Android 17 Expands AI Agent Integration — Android Developers Blog
Android 17 ships AppFunctions and Android MCP, enabling apps to expose tools that on-device agents can discover and execute. Google is positioning this as the foundation of an “intelligence system” — a platform shift from apps that respond to taps, to apps that agents can orchestrate on the user’s behalf.
Android 17 starts hitting Pixel phones and watches today — Ars Technica: The rollout is live for Pixel devices; the release adds a modest feature set while laying infrastructure groundwork for the AI agent layer.
GLM-5.2 — Z.ai: Z.ai launched GLM-5.2 with a 1 million-token context window and coding-first design for agentic software engineering tasks; MIT-licensed open weights are planned for release next week.
OpenAI released CDP support for browser use on Codex — TestingCatalog: Codex can now access live browsers via Chrome DevTools Protocol, enabling real-time JS profiling and DOM modification; the feature is opt-in and excludes EEA, UK, and Switzerland.
OpenAI prepares major ChatGPT voice upgrade with GPT-Bidi-1 — TestingCatalog: GPT-Bidi-1 is a bidirectional audio model for voice mode that can listen and speak simultaneously, absorbing interruptions and adjusting mid-sentence.
Why Weibo’s tiny VibeThinker-3B has the AI world arguing over benchmarks again — VentureBeat: The 3B-parameter model posts coding scores in the same range as Claude Opus 4.5, reviving the benchmark contamination debate.
📱 Hardware & Physical AI
Snap unveils $2,195 AR glasses as CEO Evan Spiegel bets on post-smartphone future — CNBC
Snap’s Specs AR glasses — 12 years in development — will ship later this year in the US, UK, and France at $2,195 with a $200 refundable preorder deposit. They overlay digital visuals onto the user’s field of view for shared real-world computing experiences, entering a market where Meta’s Ray-Ban line has found early traction and Google is preparing a competitor.

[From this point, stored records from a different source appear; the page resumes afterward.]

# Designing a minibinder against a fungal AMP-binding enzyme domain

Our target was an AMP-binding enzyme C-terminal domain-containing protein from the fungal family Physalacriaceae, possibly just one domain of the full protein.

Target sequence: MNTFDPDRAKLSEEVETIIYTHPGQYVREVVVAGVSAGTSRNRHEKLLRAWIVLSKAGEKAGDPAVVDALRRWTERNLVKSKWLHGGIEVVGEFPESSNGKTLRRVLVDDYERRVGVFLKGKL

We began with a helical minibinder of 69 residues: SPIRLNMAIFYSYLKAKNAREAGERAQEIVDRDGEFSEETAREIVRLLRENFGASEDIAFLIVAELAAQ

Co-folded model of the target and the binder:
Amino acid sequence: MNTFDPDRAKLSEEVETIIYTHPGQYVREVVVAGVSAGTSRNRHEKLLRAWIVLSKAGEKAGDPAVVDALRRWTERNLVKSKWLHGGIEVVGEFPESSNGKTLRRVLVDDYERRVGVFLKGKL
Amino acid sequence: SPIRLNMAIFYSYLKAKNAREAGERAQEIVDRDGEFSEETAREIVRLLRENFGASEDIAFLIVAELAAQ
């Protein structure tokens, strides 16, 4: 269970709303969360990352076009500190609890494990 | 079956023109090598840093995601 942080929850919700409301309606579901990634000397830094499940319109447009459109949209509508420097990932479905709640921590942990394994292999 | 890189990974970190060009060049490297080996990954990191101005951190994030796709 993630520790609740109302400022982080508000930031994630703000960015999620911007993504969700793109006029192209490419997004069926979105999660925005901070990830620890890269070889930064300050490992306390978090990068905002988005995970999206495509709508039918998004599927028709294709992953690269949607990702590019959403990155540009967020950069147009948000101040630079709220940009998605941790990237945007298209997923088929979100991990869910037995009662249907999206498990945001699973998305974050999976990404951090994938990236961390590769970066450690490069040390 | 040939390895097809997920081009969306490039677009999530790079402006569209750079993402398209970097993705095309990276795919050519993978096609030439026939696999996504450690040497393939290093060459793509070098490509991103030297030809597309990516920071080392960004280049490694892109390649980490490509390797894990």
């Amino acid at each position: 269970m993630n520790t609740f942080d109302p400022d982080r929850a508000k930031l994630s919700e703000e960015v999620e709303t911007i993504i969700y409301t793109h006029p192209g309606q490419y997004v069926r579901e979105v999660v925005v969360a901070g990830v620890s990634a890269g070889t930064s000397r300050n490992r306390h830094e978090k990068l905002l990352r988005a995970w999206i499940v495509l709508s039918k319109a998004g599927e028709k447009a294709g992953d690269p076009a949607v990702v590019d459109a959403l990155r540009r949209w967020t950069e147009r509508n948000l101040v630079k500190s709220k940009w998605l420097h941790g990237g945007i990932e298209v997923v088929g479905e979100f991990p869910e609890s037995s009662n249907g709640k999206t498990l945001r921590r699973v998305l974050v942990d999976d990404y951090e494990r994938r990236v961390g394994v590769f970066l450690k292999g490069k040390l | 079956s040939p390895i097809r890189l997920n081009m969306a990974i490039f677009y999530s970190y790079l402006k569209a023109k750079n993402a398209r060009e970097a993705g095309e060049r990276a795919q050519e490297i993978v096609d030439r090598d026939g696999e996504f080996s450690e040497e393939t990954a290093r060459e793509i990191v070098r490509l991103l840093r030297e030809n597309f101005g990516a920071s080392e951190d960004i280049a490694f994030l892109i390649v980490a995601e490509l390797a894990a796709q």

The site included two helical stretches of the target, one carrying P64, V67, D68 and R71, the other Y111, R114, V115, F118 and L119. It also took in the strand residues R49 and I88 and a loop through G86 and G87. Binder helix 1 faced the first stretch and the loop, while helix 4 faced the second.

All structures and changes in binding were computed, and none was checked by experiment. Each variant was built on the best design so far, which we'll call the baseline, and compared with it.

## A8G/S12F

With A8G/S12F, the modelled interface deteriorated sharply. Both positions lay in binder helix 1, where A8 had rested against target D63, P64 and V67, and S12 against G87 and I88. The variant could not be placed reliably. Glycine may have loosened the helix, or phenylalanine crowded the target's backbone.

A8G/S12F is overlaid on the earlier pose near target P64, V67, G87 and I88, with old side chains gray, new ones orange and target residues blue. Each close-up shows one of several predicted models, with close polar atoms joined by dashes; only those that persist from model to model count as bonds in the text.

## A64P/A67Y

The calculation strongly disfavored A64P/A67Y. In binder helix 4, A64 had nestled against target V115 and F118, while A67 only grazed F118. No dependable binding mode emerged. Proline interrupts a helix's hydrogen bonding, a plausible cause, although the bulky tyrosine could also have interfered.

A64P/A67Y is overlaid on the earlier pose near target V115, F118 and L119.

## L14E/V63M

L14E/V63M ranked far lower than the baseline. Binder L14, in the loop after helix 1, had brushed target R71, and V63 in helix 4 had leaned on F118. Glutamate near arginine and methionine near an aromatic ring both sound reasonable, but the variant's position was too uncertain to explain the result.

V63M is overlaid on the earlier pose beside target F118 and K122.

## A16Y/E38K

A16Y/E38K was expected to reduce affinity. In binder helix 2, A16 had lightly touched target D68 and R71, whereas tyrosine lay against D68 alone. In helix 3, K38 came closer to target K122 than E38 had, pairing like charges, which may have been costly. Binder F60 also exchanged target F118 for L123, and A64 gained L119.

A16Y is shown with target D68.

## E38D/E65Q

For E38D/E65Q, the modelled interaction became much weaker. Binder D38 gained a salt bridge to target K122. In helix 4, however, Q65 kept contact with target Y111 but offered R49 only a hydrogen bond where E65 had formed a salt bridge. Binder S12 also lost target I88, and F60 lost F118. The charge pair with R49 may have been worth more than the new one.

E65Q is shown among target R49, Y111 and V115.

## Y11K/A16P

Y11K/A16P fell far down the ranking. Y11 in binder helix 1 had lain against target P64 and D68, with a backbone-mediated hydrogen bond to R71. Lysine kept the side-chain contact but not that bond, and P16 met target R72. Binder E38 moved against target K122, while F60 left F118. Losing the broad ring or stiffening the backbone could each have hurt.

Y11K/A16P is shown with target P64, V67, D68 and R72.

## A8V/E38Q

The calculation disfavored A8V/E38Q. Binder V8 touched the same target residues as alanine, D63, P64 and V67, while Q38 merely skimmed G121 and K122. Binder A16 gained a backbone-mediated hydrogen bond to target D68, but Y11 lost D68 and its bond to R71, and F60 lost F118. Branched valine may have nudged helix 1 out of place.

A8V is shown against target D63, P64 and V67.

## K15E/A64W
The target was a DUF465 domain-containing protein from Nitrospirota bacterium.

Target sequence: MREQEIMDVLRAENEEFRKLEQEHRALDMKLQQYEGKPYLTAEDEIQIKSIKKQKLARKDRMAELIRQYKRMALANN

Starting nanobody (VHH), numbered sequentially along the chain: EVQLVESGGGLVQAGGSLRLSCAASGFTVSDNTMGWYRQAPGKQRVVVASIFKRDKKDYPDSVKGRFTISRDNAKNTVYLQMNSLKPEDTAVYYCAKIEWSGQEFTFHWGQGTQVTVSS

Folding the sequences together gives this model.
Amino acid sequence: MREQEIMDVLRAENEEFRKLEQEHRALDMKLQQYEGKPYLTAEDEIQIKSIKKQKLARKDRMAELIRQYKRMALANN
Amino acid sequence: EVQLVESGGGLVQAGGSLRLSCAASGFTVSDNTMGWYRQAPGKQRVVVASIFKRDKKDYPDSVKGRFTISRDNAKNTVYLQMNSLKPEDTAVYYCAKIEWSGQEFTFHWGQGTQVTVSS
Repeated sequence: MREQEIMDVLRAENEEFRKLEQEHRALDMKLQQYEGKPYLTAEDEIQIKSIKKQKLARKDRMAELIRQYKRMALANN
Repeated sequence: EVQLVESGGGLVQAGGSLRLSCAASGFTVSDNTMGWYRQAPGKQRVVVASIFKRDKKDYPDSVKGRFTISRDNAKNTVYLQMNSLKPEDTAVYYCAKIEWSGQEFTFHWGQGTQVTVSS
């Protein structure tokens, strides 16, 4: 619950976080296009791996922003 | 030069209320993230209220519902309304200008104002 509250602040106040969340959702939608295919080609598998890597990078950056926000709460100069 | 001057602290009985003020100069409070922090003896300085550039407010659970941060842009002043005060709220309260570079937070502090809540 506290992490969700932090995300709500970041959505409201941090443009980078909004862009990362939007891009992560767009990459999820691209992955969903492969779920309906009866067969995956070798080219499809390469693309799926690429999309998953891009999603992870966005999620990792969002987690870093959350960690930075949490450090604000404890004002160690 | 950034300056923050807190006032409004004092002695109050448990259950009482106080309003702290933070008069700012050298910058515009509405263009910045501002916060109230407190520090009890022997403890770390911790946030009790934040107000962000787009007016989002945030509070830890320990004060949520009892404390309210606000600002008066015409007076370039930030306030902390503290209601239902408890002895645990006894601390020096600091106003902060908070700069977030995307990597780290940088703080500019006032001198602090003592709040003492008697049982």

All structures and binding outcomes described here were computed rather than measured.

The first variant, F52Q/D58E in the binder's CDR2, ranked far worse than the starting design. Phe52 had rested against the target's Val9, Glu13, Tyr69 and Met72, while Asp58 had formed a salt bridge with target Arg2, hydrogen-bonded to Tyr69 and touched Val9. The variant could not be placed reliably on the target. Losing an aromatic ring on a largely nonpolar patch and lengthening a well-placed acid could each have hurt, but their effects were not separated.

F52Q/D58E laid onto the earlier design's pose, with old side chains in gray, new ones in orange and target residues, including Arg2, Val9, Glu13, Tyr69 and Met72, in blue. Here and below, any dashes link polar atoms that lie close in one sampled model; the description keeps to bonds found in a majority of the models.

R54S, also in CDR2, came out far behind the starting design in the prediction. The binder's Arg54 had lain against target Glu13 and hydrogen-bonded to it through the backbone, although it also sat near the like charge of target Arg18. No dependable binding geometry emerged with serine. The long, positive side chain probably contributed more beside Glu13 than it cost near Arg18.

Qualcomm wants to be the chip inside whatever replaces your smartphone — TechCrunch: Qualcomm announced Snapdragon Reality Elite for mixed-reality glasses and the STAR (Scalable Turnkey AI-Ready) toolkit for AI wearables, targeting 40+ devices in development.
The next humanoid robot might not look human at all — The Verge: Genesis AI (backed by ex-Google CEO Eric Schmidt) unveiled Eno — a wheeled, foldable robot that can reason and adapt beyond predefined tasks — alongside an LG partnership for industrial deployments by year-end.
Google’s first smart speaker in six years arrives next week — TechCrunch: The $99 Google Home Speaker with Gemini ships June 25, replacing rigid Assistant commands with conversational AI interactions; preorders open today.
NVIDIA Blackwell Sweeps MLPerf Training 6.0 — NVIDIA Blog: Blackwell GPUs dominated MLPerf Training 6.0, setting records at 8,192-GPU scale using NVLink and NVFP4 quantization; reliability tools including the RAS Engine ensure fast recovery in large clusters.
Apple Plans Camera AirPods Alongside Upgraded Foldable iPhone in 2027 — Bloomberg: Three products — camera AirPods, a second-generation foldable iPhone, and a 20th-anniversary iPhone — are in advanced development for a coordinated late 2027 launch Apple is positioning as its biggest-ever product wave.